“I will meet there with the sons of Israel, and it shall be consecrated by My glory. I will consecrate the tent of meeting and the altar; I will also consecrate Aaron and his sons to minister as priests to Me. I will dwell among the sons of Israel and will be their God. They shall know that I am the LORD their God who brought them out of the land of Egypt, that I might dwell among them; I am the LORD their God” (Exod 29:43-46).
Rabbinic Judaism struggles with the idea of God becoming a man to dwell with our people despite what the Torah teaches, not because of it. The God of Israel did not go to such great lengths to redeem our people in order to communicate with them via sat-phone. Quite the opposite is the case. The book of Exodus presents a God who is so “anxious” to be with his people that he couldn’t even wait for the Promised Land. He commanded them to manufacture for him a “mobile home” so that he could journey together with them all the way to the land of promise.
And if the God of the universe was temporarily willing to live in a tent, and later in a building of wood and stone, why would we ever think that he couldn’t or wouldn’t dwell with us for all eternity in a human body?
Far from being deistic (i.e., a theology of a distant God who doesn’t intervene in his creation), the Torah’s theology is thoroughly and unreservedly incarnational—the God of Israel longs to be our next-door neighbor. He longs to walk with us, to talk with us, that we can enjoy him on a first-name basis!
“They will live on the land that I gave to Jacob My servant, in which your fathers lived; and they will live on it, they, and their sons and their sons’ sons, forever; and David My servant will be their prince forever.
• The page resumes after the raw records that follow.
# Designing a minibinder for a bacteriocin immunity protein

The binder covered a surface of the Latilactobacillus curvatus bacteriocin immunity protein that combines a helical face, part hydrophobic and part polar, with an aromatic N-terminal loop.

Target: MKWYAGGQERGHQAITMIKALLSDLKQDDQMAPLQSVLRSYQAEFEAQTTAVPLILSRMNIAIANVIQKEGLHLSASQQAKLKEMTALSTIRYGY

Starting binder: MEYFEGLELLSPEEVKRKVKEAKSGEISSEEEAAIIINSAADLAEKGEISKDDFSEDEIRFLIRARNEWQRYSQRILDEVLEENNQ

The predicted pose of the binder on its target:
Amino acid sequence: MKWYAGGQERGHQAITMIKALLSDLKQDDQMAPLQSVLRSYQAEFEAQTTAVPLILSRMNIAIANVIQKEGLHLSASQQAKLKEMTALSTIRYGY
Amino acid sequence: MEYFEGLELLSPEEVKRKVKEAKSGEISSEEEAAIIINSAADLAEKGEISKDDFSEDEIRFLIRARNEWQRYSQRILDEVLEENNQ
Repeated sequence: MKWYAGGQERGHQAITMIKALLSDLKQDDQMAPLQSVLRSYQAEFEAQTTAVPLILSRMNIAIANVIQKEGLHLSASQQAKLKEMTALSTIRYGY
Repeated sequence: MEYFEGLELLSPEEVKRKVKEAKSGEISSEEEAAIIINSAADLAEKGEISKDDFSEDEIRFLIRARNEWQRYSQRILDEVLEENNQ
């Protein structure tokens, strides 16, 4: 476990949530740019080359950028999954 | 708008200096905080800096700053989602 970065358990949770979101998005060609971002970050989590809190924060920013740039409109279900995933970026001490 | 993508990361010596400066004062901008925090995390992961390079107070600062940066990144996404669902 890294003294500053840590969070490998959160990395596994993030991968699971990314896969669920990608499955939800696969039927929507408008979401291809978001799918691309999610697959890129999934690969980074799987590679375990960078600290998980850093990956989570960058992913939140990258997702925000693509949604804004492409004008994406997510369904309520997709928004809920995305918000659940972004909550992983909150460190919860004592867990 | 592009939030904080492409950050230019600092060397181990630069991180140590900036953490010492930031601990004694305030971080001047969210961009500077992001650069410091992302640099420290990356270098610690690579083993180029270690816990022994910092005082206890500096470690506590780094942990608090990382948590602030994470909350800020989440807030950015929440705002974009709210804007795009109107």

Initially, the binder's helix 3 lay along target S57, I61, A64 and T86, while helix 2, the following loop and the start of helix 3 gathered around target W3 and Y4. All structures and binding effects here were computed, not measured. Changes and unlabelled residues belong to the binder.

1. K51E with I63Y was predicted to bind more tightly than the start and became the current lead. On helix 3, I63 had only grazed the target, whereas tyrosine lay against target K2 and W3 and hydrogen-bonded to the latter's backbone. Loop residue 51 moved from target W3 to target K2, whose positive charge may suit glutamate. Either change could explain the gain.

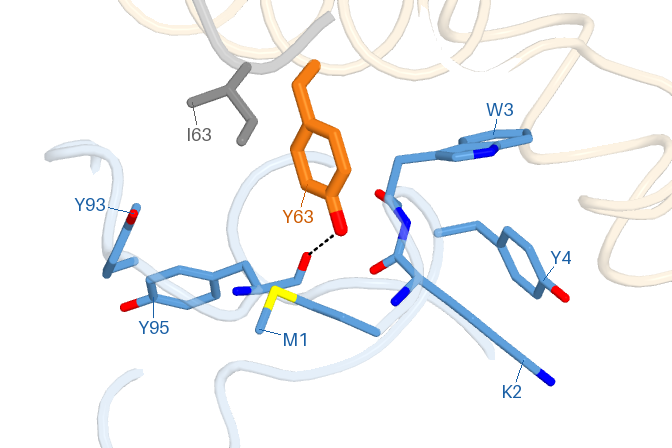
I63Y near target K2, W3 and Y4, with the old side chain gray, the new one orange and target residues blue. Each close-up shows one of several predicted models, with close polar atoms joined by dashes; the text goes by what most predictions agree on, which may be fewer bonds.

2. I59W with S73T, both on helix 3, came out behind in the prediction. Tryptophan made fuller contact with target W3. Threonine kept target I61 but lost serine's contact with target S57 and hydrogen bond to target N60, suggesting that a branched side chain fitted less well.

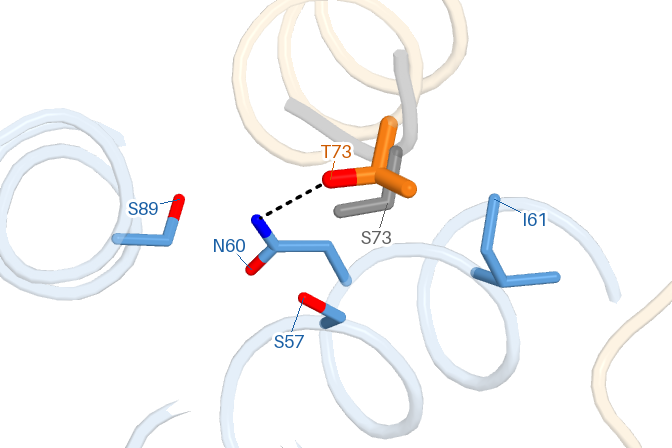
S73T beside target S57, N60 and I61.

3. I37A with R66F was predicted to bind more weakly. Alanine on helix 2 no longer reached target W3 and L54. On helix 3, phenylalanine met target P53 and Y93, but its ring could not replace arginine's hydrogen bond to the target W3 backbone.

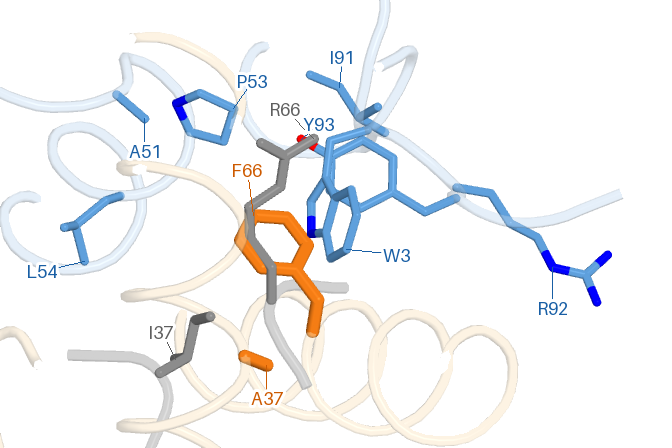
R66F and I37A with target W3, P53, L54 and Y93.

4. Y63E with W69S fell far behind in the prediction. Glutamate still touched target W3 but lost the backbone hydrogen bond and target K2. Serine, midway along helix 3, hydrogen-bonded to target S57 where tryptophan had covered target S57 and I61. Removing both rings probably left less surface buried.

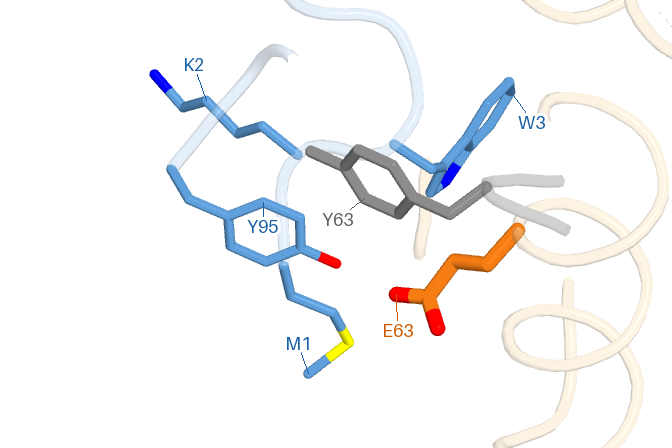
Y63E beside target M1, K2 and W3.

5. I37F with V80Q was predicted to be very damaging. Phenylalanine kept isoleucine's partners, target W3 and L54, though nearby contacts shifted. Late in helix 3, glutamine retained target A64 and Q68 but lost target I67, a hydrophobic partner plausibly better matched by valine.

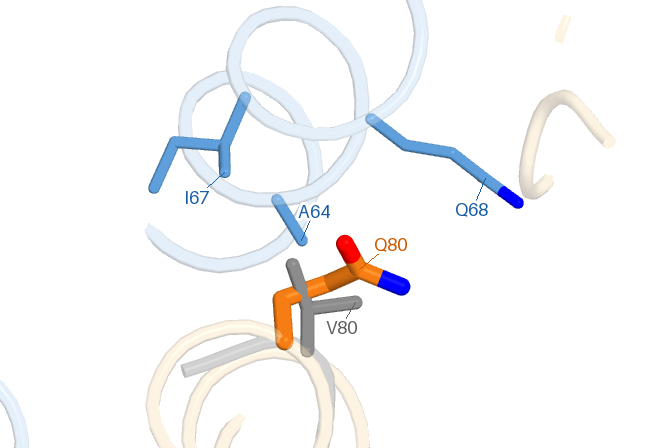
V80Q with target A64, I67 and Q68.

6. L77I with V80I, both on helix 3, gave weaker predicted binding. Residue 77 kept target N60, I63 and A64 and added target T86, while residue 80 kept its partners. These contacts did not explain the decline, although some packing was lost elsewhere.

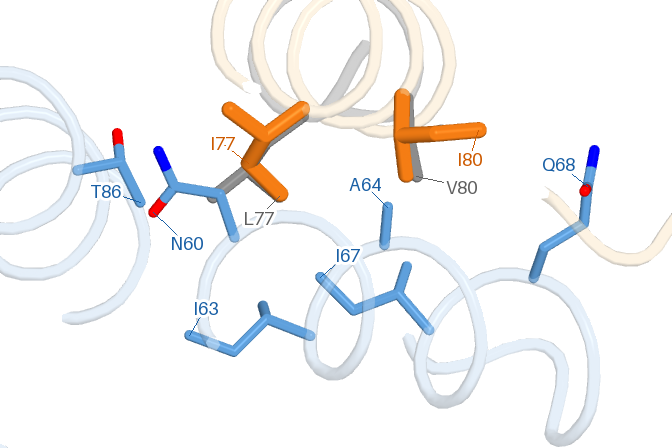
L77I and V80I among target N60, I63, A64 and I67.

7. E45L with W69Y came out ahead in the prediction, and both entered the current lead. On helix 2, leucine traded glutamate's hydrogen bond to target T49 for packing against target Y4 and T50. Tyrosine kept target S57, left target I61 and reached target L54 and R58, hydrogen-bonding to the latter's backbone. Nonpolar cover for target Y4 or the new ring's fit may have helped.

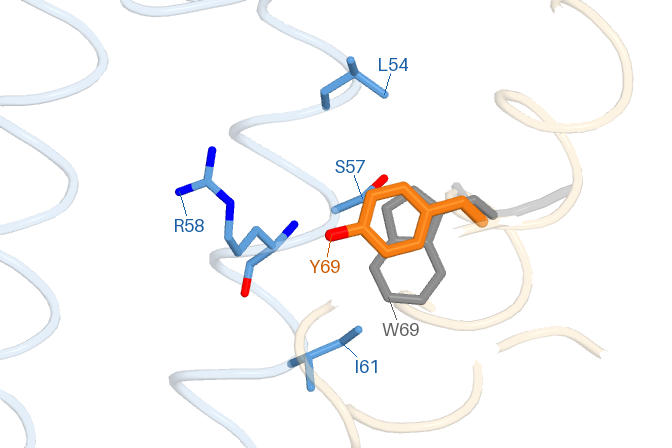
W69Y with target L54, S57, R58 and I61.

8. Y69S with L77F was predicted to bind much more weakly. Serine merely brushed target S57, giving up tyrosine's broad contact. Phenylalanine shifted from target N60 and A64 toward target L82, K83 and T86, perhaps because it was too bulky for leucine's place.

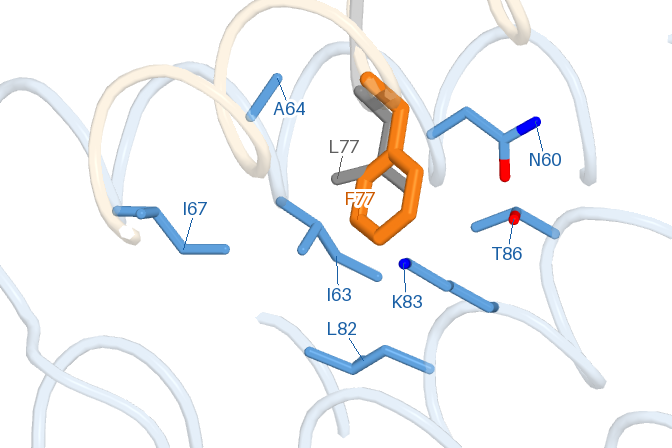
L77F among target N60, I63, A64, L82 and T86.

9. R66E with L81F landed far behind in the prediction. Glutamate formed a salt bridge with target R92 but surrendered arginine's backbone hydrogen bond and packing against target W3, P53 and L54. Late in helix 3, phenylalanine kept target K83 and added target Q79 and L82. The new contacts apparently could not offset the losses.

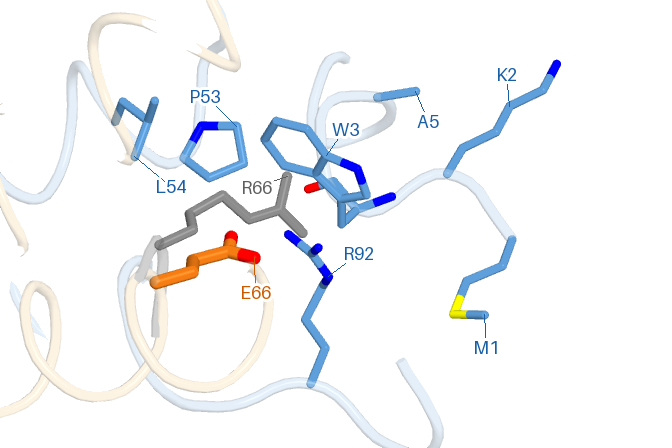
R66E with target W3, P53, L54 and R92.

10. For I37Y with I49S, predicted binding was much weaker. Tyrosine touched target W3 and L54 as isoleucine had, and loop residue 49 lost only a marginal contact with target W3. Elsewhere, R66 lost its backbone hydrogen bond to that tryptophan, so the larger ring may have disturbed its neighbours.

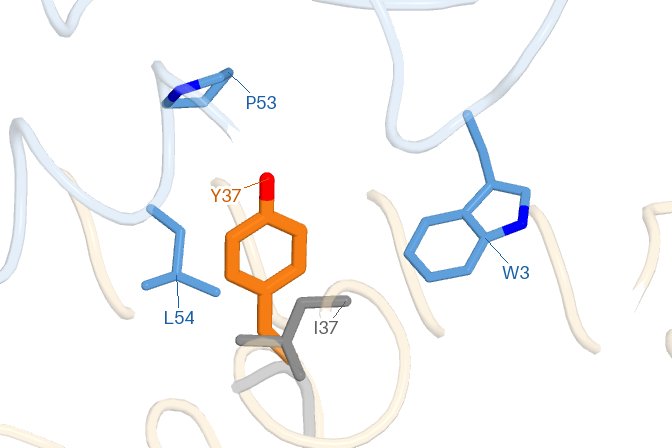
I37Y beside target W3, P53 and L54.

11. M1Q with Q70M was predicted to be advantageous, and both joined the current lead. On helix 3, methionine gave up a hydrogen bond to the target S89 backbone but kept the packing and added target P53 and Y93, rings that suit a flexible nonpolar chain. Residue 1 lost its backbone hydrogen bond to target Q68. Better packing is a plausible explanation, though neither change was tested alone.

I will make a covenant of peace with them; it will be an everlasting covenant with them. And I will place them and multiply them, and will set My sanctuary in their midst forever. My dwelling place also will be with them; and I will be their God, and they will be My people. And the nations will know that I am the LORD who sanctifies Israel, when My sanctuary is in their midst forever” (Ezek 37:25-28).